Exercise:
In the material below, how many lines contain the word "Repeated"? The reply must be that number alone.

Listed entries:

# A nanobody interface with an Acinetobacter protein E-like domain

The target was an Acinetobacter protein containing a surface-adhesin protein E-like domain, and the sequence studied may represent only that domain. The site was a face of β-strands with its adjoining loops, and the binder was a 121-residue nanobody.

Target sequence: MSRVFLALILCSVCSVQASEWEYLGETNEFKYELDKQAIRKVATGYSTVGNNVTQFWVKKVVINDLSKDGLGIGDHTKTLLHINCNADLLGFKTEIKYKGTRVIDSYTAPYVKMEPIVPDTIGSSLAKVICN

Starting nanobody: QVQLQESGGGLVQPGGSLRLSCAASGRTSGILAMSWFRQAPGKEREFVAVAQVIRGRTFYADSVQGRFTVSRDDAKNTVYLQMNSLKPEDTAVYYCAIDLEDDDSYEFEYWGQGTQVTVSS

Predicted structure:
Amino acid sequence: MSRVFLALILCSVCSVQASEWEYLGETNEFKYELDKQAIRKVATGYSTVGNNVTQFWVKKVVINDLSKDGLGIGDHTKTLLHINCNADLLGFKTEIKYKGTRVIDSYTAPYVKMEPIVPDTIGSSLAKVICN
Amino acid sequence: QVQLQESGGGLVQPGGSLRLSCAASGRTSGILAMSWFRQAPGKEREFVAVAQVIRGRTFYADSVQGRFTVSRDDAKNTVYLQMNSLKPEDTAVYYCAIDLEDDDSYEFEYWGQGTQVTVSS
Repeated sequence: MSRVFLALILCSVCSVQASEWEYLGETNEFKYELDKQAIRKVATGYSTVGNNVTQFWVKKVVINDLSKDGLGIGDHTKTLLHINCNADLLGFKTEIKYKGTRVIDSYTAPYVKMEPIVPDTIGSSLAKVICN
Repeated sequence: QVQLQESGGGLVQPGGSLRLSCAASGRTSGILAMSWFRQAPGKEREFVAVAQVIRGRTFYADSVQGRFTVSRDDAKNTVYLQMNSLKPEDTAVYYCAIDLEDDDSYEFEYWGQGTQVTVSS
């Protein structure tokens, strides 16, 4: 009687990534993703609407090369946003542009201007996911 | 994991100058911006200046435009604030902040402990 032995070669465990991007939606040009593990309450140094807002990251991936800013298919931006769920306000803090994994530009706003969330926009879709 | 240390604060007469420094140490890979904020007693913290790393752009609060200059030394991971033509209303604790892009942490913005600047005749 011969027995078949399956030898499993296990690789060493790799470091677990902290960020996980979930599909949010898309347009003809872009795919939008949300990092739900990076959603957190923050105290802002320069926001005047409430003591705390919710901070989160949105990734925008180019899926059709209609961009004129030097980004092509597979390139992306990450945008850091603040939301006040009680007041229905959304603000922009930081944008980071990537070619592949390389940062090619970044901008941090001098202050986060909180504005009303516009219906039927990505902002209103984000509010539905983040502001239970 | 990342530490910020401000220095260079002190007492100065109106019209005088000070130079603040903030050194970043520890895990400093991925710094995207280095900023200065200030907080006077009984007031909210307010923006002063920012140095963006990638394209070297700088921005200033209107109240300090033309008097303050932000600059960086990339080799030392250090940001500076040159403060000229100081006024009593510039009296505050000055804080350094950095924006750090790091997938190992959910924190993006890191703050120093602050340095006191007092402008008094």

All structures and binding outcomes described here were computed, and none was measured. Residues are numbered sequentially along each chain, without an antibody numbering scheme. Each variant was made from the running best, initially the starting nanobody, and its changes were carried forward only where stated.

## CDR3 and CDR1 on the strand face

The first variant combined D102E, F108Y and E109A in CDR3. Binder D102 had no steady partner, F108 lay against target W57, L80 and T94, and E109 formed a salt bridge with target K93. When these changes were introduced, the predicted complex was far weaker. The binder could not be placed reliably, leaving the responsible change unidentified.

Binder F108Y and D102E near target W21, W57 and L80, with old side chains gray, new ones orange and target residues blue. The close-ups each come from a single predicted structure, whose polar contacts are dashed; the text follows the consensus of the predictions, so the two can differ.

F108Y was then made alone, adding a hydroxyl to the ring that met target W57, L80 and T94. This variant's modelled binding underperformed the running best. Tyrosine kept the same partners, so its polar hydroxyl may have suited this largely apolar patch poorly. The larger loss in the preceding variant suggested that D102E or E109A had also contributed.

Written reply:
2